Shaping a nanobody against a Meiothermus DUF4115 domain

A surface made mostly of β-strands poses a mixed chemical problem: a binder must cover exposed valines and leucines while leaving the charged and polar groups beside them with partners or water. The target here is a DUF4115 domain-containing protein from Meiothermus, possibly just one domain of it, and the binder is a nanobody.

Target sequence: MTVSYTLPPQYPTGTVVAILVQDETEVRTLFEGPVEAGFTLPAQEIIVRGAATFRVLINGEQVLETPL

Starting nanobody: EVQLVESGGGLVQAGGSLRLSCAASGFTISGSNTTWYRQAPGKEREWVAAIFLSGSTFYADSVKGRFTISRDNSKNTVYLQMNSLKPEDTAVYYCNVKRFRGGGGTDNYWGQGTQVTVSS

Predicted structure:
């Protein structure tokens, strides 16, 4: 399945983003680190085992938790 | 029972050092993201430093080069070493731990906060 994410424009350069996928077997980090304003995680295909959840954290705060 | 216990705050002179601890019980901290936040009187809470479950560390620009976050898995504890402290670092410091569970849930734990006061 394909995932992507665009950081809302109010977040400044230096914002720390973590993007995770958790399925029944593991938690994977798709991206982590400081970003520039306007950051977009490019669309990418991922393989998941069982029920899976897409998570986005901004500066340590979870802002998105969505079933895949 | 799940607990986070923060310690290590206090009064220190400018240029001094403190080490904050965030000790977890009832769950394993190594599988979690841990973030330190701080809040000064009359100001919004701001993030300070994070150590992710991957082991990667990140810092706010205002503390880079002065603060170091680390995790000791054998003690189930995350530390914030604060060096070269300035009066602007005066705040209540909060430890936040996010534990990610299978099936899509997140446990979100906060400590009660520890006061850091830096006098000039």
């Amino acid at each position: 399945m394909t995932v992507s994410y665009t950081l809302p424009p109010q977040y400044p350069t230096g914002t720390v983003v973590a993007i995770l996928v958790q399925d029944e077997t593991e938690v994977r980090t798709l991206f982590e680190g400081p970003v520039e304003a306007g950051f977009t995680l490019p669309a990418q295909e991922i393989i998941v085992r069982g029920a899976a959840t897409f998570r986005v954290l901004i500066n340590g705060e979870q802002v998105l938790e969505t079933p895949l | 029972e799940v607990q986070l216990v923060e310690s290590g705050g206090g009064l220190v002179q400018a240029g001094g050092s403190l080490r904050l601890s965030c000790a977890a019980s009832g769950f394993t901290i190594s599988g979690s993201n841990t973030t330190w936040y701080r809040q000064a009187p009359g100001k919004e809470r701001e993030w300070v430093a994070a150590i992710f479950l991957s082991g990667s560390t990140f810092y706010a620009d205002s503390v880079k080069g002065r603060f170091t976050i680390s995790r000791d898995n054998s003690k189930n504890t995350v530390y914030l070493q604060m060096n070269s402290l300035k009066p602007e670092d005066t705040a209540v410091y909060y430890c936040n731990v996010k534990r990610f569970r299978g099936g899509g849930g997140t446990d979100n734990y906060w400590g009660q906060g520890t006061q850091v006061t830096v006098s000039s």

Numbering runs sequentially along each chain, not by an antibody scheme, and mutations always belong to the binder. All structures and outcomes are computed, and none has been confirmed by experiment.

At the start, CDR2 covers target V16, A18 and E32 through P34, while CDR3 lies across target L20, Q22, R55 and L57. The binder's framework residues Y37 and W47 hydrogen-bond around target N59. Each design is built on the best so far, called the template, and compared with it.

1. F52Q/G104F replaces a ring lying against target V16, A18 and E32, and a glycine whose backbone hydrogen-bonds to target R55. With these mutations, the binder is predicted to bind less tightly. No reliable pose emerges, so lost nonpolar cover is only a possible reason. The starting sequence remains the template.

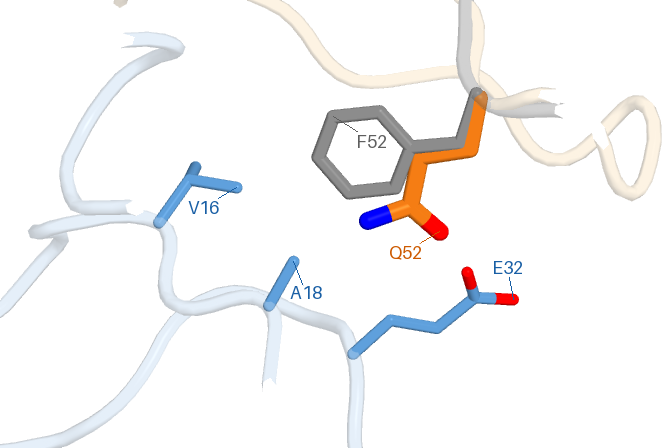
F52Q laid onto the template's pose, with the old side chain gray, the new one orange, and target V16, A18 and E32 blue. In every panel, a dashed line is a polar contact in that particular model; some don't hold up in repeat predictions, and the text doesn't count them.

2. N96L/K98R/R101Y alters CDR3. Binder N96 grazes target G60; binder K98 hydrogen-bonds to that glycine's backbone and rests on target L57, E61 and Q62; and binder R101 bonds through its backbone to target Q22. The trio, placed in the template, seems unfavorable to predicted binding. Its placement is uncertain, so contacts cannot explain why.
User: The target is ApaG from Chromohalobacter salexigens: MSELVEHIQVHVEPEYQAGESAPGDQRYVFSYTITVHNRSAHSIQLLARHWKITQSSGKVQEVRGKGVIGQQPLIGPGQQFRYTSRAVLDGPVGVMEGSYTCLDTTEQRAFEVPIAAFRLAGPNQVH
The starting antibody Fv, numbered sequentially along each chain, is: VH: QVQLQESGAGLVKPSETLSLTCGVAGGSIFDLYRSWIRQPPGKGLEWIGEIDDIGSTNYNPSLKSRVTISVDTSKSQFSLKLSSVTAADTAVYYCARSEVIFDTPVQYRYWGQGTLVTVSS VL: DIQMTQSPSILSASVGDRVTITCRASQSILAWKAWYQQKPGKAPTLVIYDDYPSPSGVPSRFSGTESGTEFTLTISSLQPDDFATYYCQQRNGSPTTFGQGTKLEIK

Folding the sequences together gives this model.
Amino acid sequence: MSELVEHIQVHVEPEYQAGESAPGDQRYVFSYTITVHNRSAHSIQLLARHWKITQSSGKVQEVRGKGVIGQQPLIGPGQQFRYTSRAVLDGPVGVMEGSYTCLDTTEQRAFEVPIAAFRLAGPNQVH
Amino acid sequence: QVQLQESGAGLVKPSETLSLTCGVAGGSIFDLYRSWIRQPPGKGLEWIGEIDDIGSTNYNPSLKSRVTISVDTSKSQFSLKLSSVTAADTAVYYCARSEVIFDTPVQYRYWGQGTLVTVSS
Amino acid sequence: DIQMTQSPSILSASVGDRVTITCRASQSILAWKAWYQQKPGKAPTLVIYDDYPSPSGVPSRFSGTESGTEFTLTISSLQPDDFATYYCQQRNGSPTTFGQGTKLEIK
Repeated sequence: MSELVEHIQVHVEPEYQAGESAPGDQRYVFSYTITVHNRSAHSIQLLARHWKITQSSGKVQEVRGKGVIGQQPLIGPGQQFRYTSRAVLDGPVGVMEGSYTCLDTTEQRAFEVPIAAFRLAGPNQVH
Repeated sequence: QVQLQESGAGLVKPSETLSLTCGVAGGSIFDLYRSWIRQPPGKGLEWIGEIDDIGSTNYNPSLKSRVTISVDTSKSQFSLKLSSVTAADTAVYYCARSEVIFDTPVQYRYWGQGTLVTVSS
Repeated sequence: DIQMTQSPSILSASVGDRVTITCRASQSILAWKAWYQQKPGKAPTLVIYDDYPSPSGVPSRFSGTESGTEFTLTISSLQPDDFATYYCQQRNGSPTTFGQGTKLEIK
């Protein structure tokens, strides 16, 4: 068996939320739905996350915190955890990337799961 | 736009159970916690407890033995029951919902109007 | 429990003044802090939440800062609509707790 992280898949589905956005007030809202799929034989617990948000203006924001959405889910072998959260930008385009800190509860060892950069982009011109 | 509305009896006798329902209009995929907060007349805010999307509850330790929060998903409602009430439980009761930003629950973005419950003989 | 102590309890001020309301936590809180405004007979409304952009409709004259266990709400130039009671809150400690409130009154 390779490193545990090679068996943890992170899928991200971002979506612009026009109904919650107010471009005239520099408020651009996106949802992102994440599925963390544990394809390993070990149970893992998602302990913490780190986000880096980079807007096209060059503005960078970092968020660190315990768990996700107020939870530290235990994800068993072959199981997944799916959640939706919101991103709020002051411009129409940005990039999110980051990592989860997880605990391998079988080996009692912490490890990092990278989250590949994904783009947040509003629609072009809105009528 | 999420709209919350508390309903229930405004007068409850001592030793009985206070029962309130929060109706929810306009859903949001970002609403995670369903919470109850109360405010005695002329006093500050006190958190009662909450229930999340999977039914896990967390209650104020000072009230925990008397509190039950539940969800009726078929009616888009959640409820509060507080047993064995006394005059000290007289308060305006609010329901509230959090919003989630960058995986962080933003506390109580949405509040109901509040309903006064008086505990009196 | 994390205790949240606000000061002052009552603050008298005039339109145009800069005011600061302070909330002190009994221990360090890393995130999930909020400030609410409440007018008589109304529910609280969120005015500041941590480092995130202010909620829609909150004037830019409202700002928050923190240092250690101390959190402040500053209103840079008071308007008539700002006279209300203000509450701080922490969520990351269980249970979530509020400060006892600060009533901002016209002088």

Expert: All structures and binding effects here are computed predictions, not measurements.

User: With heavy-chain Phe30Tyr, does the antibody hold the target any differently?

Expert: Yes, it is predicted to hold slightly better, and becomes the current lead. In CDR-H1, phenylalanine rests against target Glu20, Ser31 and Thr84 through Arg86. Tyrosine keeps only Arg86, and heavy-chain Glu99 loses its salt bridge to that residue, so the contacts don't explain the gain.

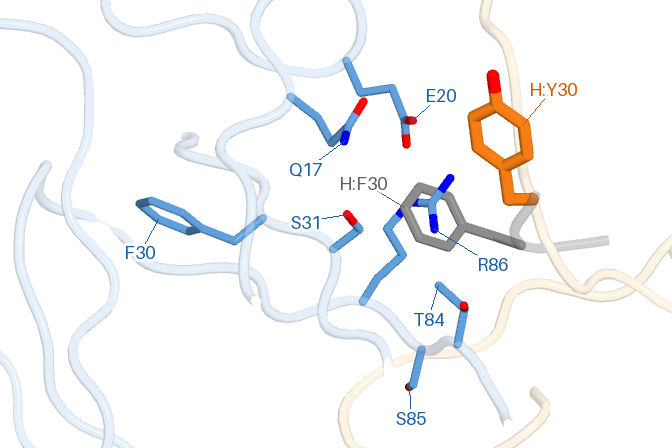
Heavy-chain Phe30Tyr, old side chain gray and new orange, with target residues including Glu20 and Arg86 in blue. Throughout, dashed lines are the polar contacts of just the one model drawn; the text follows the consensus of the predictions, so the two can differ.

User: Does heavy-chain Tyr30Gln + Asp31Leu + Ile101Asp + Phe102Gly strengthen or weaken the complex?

*****

[YOUR TASK] Look at the entries above. Say how many lines have the word "computed", and give only the number.

[RESULT OF THIS TASK] 2